Before I went to Nicaragua with my community group, Crash, I thought that women in prostitution were prostitutes, and that was their identity. Even though God has given me a special love for women in difficult circumstances, I realized that I was incorrectly viewing them all. I thought that there was some huge difference between me and them. I live in the United States of America, and they live in a third world country. I’m married to a man on staff at a large church in the Bible Belt, and they sleep with multiple men each day to earn a living.
But you know what? We’re really not that different.
I saw that in a woman named Joanna. Joanna was prostituting herself to put her daughter through college. I was able to share some of my story about my single mom working three jobs to help me go to college. God was gracious to allow me to have scholarships and grants and eventually a stepfather who could help carry the financial burden of college tuition.
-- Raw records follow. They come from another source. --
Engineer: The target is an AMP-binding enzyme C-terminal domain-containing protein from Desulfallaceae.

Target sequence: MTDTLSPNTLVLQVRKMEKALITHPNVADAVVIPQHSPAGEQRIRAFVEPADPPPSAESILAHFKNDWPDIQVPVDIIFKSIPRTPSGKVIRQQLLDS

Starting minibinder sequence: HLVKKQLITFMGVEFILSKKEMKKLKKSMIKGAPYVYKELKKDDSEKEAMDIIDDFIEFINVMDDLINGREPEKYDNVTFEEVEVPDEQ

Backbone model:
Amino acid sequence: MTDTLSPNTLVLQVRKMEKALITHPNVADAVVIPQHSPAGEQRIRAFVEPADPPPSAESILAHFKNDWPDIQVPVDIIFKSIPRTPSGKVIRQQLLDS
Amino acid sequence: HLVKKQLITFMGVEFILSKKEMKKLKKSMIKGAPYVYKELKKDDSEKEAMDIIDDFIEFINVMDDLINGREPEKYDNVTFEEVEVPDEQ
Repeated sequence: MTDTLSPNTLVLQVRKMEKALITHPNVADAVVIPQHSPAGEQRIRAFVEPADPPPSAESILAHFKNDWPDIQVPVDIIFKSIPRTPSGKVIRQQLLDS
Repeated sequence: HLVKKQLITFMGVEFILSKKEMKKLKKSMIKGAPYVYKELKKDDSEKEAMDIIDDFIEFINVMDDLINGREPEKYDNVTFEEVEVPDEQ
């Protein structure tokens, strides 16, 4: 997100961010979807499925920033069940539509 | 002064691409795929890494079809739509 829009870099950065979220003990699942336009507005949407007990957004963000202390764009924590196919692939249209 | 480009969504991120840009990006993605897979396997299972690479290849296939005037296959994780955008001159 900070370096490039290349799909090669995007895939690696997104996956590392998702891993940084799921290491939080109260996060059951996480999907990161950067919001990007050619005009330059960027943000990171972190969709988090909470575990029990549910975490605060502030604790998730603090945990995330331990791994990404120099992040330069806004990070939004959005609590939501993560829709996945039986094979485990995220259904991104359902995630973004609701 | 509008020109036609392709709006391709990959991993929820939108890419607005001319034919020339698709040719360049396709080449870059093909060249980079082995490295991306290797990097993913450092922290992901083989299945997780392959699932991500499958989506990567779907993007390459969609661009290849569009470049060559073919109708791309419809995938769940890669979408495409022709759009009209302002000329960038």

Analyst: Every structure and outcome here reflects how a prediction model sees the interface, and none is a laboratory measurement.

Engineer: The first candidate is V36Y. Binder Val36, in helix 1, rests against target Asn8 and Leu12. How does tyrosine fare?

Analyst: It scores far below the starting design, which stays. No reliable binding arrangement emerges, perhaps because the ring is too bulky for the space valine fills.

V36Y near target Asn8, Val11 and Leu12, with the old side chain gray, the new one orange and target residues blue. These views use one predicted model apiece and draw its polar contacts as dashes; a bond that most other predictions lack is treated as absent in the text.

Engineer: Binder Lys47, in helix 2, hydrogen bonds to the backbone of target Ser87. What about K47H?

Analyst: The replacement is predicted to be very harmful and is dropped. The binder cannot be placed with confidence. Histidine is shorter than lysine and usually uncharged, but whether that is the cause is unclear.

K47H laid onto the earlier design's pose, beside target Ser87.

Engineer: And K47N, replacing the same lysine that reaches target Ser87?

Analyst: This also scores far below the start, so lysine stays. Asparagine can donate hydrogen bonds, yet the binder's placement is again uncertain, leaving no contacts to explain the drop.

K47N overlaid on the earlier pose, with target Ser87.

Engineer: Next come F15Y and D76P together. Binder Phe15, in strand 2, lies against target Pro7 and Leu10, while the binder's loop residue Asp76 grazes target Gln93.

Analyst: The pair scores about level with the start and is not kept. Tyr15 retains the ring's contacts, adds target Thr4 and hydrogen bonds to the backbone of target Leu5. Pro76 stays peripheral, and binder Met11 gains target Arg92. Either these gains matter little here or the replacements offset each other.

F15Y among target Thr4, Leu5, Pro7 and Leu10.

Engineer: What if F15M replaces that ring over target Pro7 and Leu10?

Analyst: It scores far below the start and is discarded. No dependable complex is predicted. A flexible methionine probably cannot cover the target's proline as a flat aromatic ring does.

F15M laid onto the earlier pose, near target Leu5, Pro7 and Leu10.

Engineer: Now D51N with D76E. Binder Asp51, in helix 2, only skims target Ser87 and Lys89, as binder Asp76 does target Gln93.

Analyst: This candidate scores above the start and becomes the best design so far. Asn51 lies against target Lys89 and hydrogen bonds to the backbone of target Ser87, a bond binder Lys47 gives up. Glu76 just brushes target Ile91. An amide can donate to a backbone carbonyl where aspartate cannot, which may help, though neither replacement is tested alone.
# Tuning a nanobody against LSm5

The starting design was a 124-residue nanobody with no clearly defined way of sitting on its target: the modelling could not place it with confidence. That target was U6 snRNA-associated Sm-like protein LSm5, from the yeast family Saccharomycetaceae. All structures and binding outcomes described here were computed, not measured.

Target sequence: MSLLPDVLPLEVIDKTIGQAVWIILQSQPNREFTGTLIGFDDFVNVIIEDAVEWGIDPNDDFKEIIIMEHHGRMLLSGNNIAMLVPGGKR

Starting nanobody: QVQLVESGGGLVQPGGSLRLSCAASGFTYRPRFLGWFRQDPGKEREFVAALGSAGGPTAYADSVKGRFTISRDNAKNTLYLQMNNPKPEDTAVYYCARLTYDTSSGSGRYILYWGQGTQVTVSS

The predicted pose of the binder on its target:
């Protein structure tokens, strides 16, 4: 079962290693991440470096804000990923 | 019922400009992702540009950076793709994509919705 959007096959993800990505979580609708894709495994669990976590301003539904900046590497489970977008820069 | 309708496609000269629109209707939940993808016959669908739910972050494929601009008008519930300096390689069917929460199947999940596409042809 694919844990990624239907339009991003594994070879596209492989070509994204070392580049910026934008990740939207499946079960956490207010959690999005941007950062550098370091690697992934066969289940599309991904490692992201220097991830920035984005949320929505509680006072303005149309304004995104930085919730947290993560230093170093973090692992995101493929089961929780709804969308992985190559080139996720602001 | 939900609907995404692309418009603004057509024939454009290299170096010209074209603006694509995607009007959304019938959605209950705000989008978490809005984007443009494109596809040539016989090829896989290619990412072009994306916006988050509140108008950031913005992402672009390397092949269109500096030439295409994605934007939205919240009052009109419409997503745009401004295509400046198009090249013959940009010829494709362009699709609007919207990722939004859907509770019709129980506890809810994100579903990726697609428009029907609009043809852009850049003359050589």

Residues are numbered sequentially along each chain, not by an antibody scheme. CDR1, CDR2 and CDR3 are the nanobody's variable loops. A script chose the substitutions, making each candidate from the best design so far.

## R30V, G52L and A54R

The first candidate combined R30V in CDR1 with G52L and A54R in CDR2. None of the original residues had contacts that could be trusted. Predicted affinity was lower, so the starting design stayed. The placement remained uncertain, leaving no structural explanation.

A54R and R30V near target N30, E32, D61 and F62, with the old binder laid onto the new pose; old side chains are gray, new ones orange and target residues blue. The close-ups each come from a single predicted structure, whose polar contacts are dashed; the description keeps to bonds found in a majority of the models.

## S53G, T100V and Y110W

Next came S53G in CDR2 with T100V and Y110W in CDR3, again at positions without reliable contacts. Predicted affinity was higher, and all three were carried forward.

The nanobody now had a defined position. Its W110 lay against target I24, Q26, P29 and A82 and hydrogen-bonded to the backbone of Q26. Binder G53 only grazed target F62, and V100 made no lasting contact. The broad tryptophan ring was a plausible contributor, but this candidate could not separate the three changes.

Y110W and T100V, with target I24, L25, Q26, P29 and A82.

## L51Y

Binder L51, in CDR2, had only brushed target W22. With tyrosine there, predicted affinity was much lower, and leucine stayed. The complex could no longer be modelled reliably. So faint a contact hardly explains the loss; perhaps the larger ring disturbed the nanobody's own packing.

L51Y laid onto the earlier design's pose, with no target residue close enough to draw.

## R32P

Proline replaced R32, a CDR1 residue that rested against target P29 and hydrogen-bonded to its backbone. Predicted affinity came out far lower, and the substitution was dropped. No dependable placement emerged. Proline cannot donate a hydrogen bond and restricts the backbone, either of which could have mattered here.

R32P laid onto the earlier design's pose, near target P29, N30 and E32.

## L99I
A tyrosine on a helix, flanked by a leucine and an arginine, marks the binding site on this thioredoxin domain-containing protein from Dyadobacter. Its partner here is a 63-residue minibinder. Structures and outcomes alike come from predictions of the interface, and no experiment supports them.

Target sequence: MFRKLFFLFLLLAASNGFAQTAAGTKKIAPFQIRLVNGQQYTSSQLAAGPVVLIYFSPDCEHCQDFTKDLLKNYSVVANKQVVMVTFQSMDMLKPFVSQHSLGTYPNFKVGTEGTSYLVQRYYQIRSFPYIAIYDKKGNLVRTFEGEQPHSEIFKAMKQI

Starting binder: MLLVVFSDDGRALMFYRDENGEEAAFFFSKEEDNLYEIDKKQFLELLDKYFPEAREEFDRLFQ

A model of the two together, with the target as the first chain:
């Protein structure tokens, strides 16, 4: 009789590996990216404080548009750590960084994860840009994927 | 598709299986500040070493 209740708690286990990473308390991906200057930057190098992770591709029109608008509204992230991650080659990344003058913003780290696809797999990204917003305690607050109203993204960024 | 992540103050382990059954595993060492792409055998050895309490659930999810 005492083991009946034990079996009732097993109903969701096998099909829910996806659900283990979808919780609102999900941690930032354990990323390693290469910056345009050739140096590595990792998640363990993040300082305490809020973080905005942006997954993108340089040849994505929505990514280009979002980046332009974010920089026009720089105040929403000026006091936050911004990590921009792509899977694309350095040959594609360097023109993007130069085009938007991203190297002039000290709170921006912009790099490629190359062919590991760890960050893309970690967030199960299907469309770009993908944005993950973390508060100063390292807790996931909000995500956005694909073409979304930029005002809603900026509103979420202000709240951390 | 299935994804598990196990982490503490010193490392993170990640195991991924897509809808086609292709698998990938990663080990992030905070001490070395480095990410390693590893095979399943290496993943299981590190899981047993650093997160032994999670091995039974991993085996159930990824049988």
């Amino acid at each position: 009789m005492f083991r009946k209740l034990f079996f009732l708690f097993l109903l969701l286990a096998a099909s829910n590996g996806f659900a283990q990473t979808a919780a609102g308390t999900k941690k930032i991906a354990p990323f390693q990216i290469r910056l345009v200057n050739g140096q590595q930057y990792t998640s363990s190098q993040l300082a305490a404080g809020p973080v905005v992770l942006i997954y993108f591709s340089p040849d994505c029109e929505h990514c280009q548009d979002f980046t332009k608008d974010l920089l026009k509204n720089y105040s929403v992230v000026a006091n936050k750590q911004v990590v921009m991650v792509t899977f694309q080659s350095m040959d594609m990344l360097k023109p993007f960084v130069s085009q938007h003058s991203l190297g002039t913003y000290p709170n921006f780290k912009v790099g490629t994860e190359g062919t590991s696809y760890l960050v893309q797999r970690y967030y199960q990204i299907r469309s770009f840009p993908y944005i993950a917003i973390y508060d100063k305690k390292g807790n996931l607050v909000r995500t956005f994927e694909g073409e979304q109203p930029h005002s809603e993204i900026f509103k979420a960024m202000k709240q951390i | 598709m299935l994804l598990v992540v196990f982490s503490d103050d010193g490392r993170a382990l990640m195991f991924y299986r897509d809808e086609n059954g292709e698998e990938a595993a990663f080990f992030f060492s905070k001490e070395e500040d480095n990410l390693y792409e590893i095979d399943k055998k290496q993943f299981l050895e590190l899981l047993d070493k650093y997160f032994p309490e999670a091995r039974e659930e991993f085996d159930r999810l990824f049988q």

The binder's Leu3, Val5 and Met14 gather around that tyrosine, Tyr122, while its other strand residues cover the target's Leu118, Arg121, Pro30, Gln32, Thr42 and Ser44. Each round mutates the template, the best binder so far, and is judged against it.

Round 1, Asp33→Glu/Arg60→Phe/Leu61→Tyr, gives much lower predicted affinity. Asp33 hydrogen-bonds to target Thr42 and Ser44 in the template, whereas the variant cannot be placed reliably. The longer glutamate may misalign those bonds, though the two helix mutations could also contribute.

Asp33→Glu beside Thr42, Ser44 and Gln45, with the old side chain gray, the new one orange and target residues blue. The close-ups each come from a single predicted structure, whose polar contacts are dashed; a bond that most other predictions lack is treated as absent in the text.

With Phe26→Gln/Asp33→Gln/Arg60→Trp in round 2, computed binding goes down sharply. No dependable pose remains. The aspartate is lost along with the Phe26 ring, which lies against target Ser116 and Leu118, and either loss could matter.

Joanna wants to provide for her daughter, and I have a mother who worked tirelessly to allow me to have a college education. This perspective bridged the gap between our stories. This woman loves her daughter and wants to be a good mother and provide for her, but prostitution is all she’s ever known. She knows how to sell her body for a living. It broke my heart that this is what she does out of love.
Now that I know the names and faces of the women in the brothels, I will not forget them. Because they are important to God; they are important to me. He allowed me to share that with them as my prayer was translated.
I saw desperation and hopelessness down there, but I also met women who went through Nueva Imagen’s year-long discipleship program and are now believers witnessing to the women in the brothels. These women don’t have much by our standards, but they know the love of Jesus and have surrendered their lives to Him. They now have hope and share it boldly.
I was challenged in my faith by women I saw at one point as prostitutes. Now they are daughters of the King -- beautifully restored by the ultimate Healer.
God revealed to me that He is international. His church is universal; not limited to Forest, Virginia.
He invites us into His plans for the world and lets us interact with people we would otherwise never meet. The same God who created the women in Nicaragua created me, and longs for us all to join together in unity as the Body of Christ and embrace this beautiful life that He has given us. Pasts and all, we are unified by the blood and righteousness of Jesus.